From: http://www.linuxjournal.com/article/10437 ...

"Kroll is the microkernel that powers Titanium and extends the
framework. This compact microkernel, written in C++, is a
cross-language, cross-platform “binding” and invocation framework that
enables mixing and matching code within the kernel. All the features
that Titanium exposes are accomplished via Kroll modules. By using
Kroll, Titanium gains the ability to support a multitude of languages
and technologies. And, because Kroll is fully extensible, anyone can
add more features to the platform, using any technology. You don't
need to be a C++ guru to extend Titanium. You can create new modules
using Python and Ruby, or even just plain-old JavaScript."

"Because Titanium is distributed under the open-source Apache Public
License v2, you can download the source code, play with it, fork it
and extend it. It's this extensibility that makes Titanium a platform
that developers can grow with in the future. The platform can morph
and evolve into different forms as new needs emerge. "

>>
>> To make a long story short, here's a list of things I'd like to see in
>> scripting (and for the most of them I even have an idea of how to code
>> them ;)):
>> 1) Give scripts a way to obtain a handle to their TWScript obj (the
>> pointer is in TWScriptAPI already, anyway)
>
> That's easy, I guess; what do you expect it to be used for?
>
I am also fascinated by this one, what have you got up your sleeve for
us here Stefan?

>>
>> 2) Provide a per-script list/hash of "globals", i.e. of QVariant
>> objects; this would give us the possibility to pass data between
>> successive invocations of the same script (need to think about data
>> lifetime here; possibly need to find a way to clone objects)
>
> How about also having an application-wide collection of such globals, so
> that it's possible for a group of related scripts to share data?
>

Introduce savable/persistent namespace objects that could be caled
from any script?

>>
>> 3) Add the possibility to call functions defined in a script from C++
>>

Would we need a standarised script format for such?

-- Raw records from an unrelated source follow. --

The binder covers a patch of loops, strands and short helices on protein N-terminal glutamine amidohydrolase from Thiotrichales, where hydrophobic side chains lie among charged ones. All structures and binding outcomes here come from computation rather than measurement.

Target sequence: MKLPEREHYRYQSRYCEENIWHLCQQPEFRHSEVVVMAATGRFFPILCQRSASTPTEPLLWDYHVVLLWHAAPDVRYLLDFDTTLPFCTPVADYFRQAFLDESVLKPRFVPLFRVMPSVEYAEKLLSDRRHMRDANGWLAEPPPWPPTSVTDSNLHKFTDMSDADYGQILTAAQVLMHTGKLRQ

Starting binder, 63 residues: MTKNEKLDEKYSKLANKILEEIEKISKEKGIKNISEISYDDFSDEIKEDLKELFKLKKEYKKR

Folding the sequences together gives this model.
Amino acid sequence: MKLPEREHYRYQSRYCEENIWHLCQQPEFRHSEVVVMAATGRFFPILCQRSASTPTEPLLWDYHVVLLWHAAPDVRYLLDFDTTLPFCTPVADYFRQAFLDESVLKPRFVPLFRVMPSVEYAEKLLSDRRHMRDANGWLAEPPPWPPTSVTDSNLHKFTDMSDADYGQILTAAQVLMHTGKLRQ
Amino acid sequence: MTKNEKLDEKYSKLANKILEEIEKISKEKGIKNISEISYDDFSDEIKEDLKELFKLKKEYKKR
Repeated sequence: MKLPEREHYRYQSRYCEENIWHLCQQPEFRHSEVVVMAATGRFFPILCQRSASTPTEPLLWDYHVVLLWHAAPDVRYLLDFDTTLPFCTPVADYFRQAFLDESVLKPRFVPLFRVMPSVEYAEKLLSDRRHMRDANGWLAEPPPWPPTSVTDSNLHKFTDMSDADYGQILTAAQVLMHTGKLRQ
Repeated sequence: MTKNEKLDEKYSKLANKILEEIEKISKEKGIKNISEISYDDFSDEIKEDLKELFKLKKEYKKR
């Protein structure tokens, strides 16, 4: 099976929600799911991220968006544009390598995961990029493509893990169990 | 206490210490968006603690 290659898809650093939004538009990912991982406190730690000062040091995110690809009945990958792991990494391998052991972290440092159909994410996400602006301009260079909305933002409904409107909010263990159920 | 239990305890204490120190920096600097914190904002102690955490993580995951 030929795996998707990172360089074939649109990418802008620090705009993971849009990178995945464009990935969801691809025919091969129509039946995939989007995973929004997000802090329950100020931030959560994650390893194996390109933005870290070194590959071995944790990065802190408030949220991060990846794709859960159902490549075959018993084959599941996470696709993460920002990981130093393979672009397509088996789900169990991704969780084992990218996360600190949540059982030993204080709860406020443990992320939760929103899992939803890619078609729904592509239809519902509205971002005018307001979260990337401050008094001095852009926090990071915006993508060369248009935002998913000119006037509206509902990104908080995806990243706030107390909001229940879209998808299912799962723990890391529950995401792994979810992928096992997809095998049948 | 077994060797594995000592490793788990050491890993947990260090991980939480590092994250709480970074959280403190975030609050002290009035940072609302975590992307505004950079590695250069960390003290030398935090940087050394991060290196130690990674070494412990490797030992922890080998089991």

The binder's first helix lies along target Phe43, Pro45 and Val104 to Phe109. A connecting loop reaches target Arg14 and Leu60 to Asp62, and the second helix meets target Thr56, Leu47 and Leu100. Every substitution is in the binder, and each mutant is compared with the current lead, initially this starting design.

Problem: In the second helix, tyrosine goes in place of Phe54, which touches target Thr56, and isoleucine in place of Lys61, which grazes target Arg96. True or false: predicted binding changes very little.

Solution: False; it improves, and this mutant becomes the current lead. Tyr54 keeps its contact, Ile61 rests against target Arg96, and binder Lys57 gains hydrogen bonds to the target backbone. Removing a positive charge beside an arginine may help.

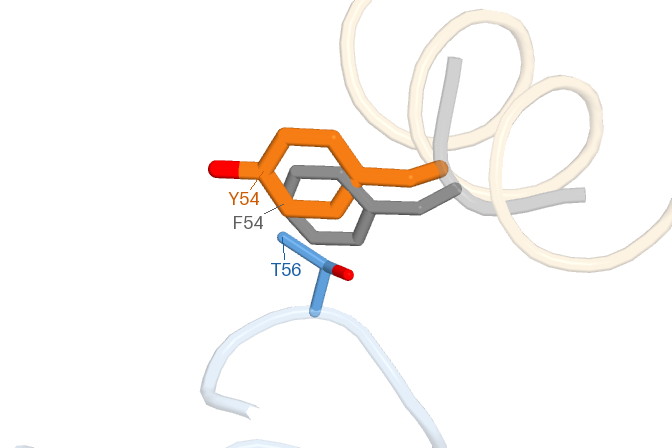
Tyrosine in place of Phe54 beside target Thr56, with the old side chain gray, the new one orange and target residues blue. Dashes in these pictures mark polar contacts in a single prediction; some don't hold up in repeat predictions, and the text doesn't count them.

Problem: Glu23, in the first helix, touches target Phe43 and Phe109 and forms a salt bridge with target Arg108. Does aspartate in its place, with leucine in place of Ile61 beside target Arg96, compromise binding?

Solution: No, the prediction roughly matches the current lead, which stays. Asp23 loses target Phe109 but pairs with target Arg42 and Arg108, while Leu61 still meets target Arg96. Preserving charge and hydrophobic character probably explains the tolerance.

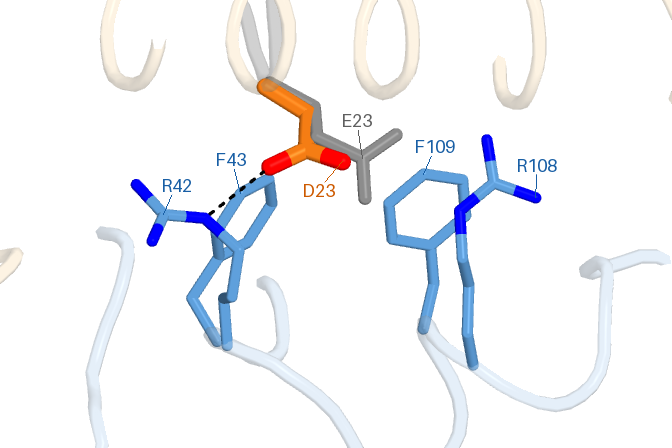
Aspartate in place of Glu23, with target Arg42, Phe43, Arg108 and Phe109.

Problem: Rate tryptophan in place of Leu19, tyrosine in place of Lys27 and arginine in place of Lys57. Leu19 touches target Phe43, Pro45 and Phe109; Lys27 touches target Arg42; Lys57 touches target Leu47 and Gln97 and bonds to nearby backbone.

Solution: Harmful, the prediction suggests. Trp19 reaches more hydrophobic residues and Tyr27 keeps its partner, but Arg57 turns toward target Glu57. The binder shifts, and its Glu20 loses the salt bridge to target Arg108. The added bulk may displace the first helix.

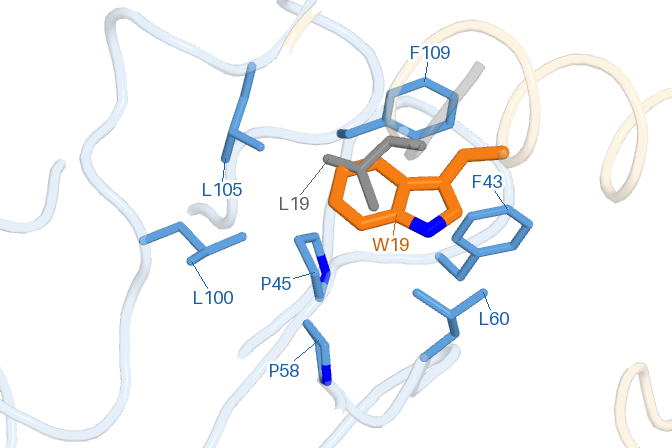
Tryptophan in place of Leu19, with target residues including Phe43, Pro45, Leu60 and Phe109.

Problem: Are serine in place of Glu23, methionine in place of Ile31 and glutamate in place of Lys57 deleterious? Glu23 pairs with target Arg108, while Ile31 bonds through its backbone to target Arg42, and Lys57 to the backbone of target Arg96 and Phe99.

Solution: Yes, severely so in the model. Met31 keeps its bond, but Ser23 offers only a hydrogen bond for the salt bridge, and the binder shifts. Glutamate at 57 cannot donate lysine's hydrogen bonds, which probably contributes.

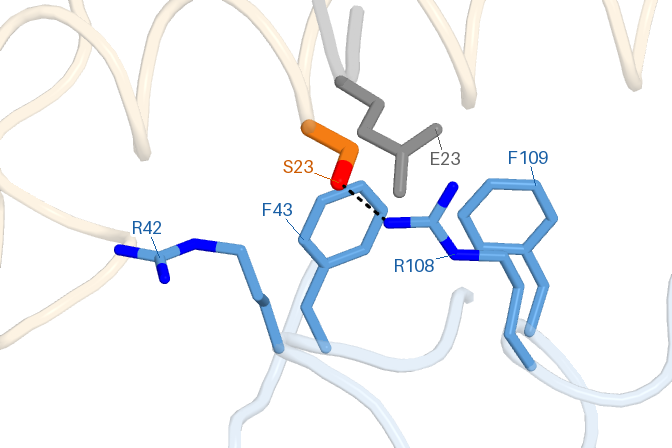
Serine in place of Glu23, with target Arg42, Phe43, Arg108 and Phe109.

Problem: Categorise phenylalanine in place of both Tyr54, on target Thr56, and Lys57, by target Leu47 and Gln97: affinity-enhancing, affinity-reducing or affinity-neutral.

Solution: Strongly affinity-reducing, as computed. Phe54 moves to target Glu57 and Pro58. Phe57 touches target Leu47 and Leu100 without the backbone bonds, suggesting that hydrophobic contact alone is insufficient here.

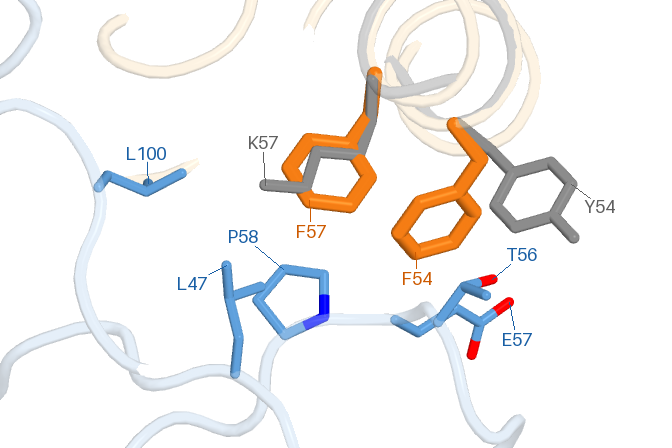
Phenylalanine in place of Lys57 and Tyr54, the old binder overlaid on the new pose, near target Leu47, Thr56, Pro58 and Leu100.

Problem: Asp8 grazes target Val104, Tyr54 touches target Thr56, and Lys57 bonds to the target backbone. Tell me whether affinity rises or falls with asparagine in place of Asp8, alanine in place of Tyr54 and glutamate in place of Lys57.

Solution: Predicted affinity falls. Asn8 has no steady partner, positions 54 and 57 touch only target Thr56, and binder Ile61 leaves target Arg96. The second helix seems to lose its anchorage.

>> 4) Make it possible to connect C++ signals to script slots (it should
>> already be working for QtScript; for the others we need some tricks -
>> possibly create a dummy QtScript object to connect to which passes on
>> the signals to the real script)
>
> Yes; I presume this would allow non-modal script-created windows to do more
> interesting things in response to controls. (You can do a few things
> already, by connecting signals in the UI widgets to slots within the
> application. But that's very limited, as it doesn't allow the script to
> intervene and customize things.)
> I've been wondering if we should in some way allow scripts to be "attached"
> to the windows they create in this situation. But perhaps that's not
> necessary. If the script object is deleted/replaced while the connected
> widgets are still around, the connections will break, but no real harm
> should follow - the user would just have to close and re-instantiate the
> window to get it working again.
>

Sounds like wizards on the way :)

>>
>> 5) Introduce a new script type ("multi", "mixed", ... ideas welcome)
>> that defines only functions. There is one special function (e.g. init())
>> that gets called when the TWScript object is created. Its purpose is to
>> register menu items, toolbar items, hooks, ... (whatever comes to mind).
>> Each of them gets connected to a function provided by the script.
>
> ScriptType: library
> Defines functions for use as hooks, callback slots, whatever....
> No need for a magic init() function: the "main program" of the script is
> executed on load, and can do whatever setup is desired.
> Or maybe we should have both initialize() and terminate() functions; the
> latter provides an opportunity for the script library to do last-minute
> things before the app shuts down, such as saving its globals to a .ini file,
> to be read by initialize() next time it is loaded.
>

" saving its globals to a .ini file"  -- perhaps JSON if the scripts
need to read it, or would Tw handle this reinstantation (sp)?